- _Directions_: Return the listing below in full, exactly.

- _Materials provided_:
+++
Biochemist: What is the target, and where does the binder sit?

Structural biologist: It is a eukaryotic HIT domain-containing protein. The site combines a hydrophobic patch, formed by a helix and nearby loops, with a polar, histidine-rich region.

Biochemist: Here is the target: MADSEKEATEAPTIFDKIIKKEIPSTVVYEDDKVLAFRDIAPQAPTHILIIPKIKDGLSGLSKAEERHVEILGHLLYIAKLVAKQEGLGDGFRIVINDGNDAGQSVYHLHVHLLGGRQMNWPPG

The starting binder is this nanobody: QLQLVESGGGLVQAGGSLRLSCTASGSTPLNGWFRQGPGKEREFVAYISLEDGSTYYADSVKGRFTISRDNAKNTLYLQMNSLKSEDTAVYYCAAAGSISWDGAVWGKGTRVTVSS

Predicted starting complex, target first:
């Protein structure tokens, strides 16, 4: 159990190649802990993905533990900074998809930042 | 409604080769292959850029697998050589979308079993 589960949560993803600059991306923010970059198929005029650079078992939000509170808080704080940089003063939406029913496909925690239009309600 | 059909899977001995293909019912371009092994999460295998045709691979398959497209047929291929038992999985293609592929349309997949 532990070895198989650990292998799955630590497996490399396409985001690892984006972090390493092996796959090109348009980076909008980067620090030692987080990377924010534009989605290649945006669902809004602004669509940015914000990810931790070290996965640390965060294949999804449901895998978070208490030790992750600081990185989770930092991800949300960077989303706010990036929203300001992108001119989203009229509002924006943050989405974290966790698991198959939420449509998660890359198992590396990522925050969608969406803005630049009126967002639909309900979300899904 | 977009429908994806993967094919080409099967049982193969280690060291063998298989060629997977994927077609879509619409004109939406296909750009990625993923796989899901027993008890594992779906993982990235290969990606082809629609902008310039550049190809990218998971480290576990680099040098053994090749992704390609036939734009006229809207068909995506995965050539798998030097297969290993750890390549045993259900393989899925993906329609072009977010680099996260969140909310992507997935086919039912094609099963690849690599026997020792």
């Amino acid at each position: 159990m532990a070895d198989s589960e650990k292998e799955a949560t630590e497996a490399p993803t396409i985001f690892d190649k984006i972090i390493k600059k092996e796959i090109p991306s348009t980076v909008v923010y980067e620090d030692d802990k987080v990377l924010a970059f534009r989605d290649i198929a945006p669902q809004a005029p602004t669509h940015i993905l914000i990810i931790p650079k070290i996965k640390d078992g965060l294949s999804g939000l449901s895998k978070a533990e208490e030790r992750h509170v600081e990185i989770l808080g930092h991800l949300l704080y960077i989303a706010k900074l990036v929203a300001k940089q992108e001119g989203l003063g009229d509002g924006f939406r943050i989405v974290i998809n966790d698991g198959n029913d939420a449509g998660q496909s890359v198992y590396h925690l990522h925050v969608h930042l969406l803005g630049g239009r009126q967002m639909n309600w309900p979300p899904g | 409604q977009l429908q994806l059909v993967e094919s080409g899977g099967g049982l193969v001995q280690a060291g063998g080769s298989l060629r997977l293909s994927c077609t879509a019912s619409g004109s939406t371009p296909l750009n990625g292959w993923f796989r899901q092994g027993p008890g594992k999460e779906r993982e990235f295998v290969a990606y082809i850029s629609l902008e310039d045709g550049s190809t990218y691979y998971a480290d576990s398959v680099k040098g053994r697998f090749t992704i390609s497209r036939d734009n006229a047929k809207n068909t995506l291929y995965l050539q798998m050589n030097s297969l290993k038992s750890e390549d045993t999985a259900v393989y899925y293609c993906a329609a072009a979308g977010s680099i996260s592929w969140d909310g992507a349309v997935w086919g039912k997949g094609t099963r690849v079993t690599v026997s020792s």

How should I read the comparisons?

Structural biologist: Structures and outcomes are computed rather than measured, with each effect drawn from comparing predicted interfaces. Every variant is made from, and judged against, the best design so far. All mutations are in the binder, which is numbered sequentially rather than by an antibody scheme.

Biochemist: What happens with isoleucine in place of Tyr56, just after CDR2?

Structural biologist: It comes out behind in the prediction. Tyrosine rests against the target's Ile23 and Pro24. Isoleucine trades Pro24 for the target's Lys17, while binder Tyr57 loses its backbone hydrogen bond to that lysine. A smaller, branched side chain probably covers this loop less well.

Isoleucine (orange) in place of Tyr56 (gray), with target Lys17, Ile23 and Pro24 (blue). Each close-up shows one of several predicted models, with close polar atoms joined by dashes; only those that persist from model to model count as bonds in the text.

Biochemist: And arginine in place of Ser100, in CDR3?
+++
- _Result for this exercise_:
Biochemist: What is the target, and where does the binder sit?

Structural biologist: It is a eukaryotic HIT domain-containing protein. The site combines a hydrophobic patch, formed by a helix and nearby loops, with a polar, histidine-rich region.

Biochemist: Here is the target: MADSEKEATEAPTIFDKIIKKEIPSTVVYEDDKVLAFRDIAPQAPTHILIIPKIKDGLSGLSKAEERHVEILGHLLYIAKLVAKQEGLGDGFRIVINDGNDAGQSVYHLHVHLLGGRQMNWPPG

The starting binder is this nanobody: QLQLVESGGGLVQAGGSLRLSCTASGSTPLNGWFRQGPGKEREFVAYISLEDGSTYYADSVKGRFTISRDNAKNTLYLQMNSLKSEDTAVYYCAAAGSISWDGAVWGKGTRVTVSS

Predicted starting complex, target first:
């Protein structure tokens, strides 16, 4: 159990190649802990993905533990900074998809930042 | 409604080769292959850029697998050589979308079993 589960949560993803600059991306923010970059198929005029650079078992939000509170808080704080940089003063939406029913496909925690239009309600 | 059909899977001995293909019912371009092994999460295998045709691979398959497209047929291929038992999985293609592929349309997949 532990070895198989650990292998799955630590497996490399396409985001690892984006972090390493092996796959090109348009980076909008980067620090030692987080990377924010534009989605290649945006669902809004602004669509940015914000990810931790070290996965640390965060294949999804449901895998978070208490030790992750600081990185989770930092991800949300960077989303706010990036929203300001992108001119989203009229509002924006943050989405974290966790698991198959939420449509998660890359198992590396990522925050969608969406803005630049009126967002639909309900979300899904 | 977009429908994806993967094919080409099967049982193969280690060291063998298989060629997977994927077609879509619409004109939406296909750009990625993923796989899901027993008890594992779906993982990235290969990606082809629609902008310039550049190809990218998971480290576990680099040098053994090749992704390609036939734009006229809207068909995506995965050539798998030097297969290993750890390549045993259900393989899925993906329609072009977010680099996260969140909310992507997935086919039912094609099963690849690599026997020792």
């Amino acid at each position: 159990m532990a070895d198989s589960e650990k292998e799955a949560t630590e497996a490399p993803t396409i985001f690892d190649k984006i972090i390493k600059k092996e796959i090109p991306s348009t980076v909008v923010y980067e620090d030692d802990k987080v990377l924010a970059f534009r989605d290649i198929a945006p669902q809004a005029p602004t669509h940015i993905l914000i990810i931790p650079k070290i996965k640390d078992g965060l294949s999804g939000l449901s895998k978070a533990e208490e030790r992750h509170v600081e990185i989770l808080g930092h991800l949300l704080y960077i989303a706010k900074l990036v929203a300001k940089q992108e001119g989203l003063g009229d509002g924006f939406r943050i989405v974290i998809n966790d698991g198959n029913d939420a449509g998660q496909s890359v198992y590396h925690l990522h925050v969608h930042l969406l803005g630049g239009r009126q967002m639909n309600w309900p979300p899904g | 409604q977009l429908q994806l059909v993967e094919s080409g899977g099967g049982l193969v001995q280690a060291g063998g080769s298989l060629r997977l293909s994927c077609t879509a019912s619409g004109s939406t371009p296909l750009n990625g292959w993923f796989r899901q092994g027993p008890g594992k999460e779906r993982e990235f295998v290969a990606y082809i850029s629609l902008e310039d045709g550049s190809t990218y691979y998971a480290d576990s398959v680099k040098g053994r697998f090749t992704i390609s497209r036939d734009n006229a047929k809207n068909t995506l291929y995965l050539q798998m050589n030097s297969l290993k038992s750890e390549d045993t999985a259900v393989y899925y293609c993906a329609a072009a979308g977010s680099i996260s592929w969140d909310g992507a349309v997935w086919g039912k997949g094609t099963r690849v079993t690599v026997s020792s």

How should I read the comparisons?

Structural biologist: Structures and outcomes are computed rather than measured, with each effect drawn from comparing predicted interfaces. Every variant is made from, and judged against, the best design so far. All mutations are in the binder, which is numbered sequentially rather than by an antibody scheme.

Biochemist: What happens with isoleucine in place of Tyr56, just after CDR2?

Structural biologist: It comes out behind in the prediction. Tyrosine rests against the target's Ile23 and Pro24. Isoleucine trades Pro24 for the target's Lys17, while binder Tyr57 loses its backbone hydrogen bond to that lysine. A smaller, branched side chain probably covers this loop less well.

Isoleucine (orange) in place of Tyr56 (gray), with target Lys17, Ile23 and Pro24 (blue). Each close-up shows one of several predicted models, with close polar atoms joined by dashes; only those that persist from model to model count as bonds in the text.

Biochemist: And arginine in place of Ser100, in CDR3?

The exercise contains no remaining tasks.